Elon Musk is one of the 21st century’s defining figures. His ventures have redefined the scope of technology, from SpaceX, his private space exploration firm, to Tesla, his electric car manufacturer. This most recent endeavor, though, has struggled to turn a profit.[/dropcap]
Tesla’s operating loss per vehicle last year was just under $15,000 in Q2 of 2016. When a company loses money on each vehicle it sells, the difference can’t be made up in bulk. Yet, Tesla plans to begin production of a mass-market vehicle, despite the failure to turn a profit per unit in the lucrative luxury car market. Because of these figures, investors are reluctant to put their money behind the company. Analysts also point to the serious problems with cash flow the company is having. Currently, Tesla owes about twice what it has in cash on hand. It’s difficult to finance large-scale production without a ready supply of capital.
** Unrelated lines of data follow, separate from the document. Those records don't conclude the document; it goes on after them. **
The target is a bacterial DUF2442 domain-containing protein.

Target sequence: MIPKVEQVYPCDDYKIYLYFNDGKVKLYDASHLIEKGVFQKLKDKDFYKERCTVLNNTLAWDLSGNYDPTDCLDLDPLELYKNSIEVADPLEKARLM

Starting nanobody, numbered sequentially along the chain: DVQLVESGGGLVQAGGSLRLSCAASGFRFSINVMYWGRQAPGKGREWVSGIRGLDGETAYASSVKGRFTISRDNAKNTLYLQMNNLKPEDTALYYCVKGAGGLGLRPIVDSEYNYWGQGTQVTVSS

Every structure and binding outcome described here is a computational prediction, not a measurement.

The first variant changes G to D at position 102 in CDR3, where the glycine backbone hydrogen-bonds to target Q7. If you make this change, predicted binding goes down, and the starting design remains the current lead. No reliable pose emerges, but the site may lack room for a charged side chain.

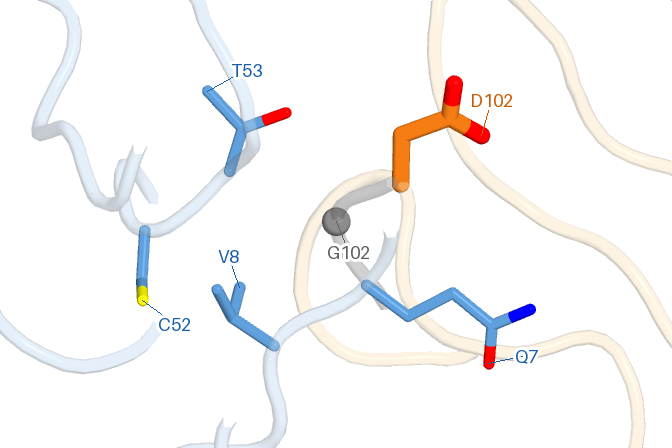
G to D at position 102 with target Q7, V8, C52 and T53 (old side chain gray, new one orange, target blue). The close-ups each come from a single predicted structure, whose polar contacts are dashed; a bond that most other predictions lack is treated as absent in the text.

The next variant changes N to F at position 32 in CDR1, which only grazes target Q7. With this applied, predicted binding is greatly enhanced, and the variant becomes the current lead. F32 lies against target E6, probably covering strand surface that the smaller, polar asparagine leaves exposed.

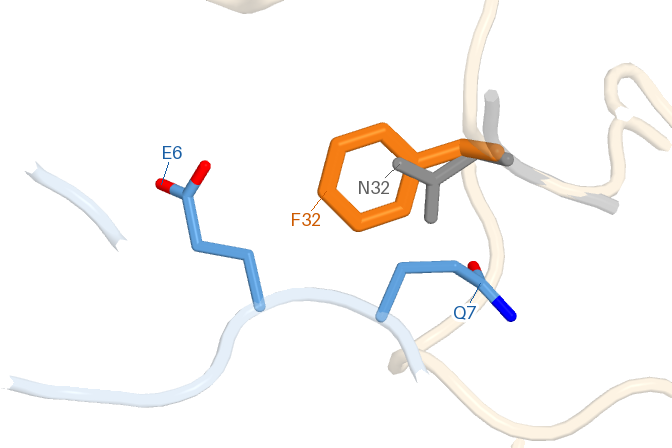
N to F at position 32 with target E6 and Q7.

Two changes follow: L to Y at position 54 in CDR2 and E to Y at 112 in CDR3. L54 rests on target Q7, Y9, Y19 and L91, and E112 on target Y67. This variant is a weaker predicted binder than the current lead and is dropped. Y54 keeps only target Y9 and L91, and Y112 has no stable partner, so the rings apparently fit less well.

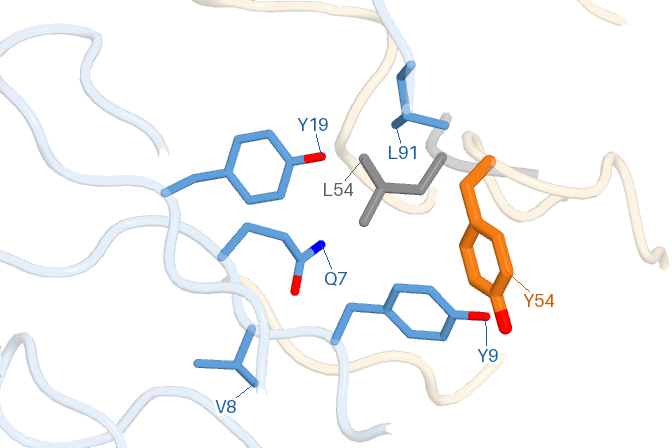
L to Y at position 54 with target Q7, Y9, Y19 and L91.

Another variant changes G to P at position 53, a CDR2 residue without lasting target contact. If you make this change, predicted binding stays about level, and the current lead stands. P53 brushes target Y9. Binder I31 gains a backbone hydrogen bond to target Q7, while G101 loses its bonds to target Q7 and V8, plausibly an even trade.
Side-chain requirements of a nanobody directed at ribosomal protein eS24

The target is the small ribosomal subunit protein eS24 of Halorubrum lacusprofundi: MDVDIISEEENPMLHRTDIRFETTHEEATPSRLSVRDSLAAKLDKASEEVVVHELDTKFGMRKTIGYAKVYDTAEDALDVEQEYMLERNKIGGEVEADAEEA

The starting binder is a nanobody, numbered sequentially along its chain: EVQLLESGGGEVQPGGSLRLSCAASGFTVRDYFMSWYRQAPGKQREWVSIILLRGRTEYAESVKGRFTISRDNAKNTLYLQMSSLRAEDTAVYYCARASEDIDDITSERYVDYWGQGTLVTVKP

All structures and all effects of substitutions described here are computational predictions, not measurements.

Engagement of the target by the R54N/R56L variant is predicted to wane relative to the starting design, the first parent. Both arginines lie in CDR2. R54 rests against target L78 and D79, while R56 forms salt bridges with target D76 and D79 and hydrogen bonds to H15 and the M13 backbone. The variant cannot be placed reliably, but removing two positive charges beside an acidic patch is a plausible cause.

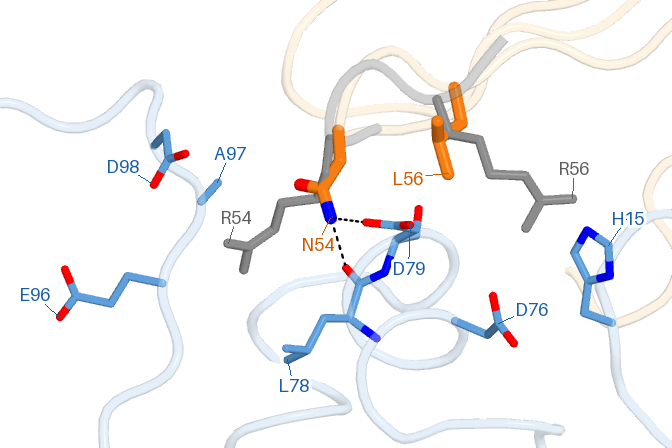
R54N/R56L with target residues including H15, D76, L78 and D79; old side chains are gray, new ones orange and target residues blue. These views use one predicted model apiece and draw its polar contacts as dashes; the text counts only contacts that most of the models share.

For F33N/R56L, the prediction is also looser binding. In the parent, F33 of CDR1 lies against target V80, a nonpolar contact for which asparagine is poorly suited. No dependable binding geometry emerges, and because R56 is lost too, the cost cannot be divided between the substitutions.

Those figures, though, don’t paint a complete picture of what Tesla is doing. Most of those “losses” reflect investments the company is making in R&D and manufacturing. Traditional automotive manufacturers have established production processes, and the internal combustion engine has been proven technology for just over a century. These companies don’t have the same startup costs, and so their investments in EV and battery research don’t show up as significantly on the balance sheet.
Further, Tesla’s timing in the market could be better. Shortly after the luxury model hit the market, fracking technology dropped the bottom out of the oil market. This freefall made serious changes to the automotive landscape. Trucks and SUVs, difficult sells since the recession in 2008, were viable purchases again. OPEC overproduction has since compounded the price drop, putting efficiency far from the mind of car buyers.
The inverse of the law of gravity, that what goes down must come up, will likely hold true for oil as well. Fossil fuels are still the cheapest and most portable form of energy production around, and America in particular lacks the electrical infrastructure to replace every car on the road with an electric vehicle. The supply of oil will eventually return to a normal, higher state, and demand is likely to continue to grow.
When the price of oil rises again, Tesla will be looking at a fundamentally different marketplace. They have the advantage of technology; right now, no one else can do what they do in terms of battery capacity or longevity. If that advantage remains, Tesla will start making money.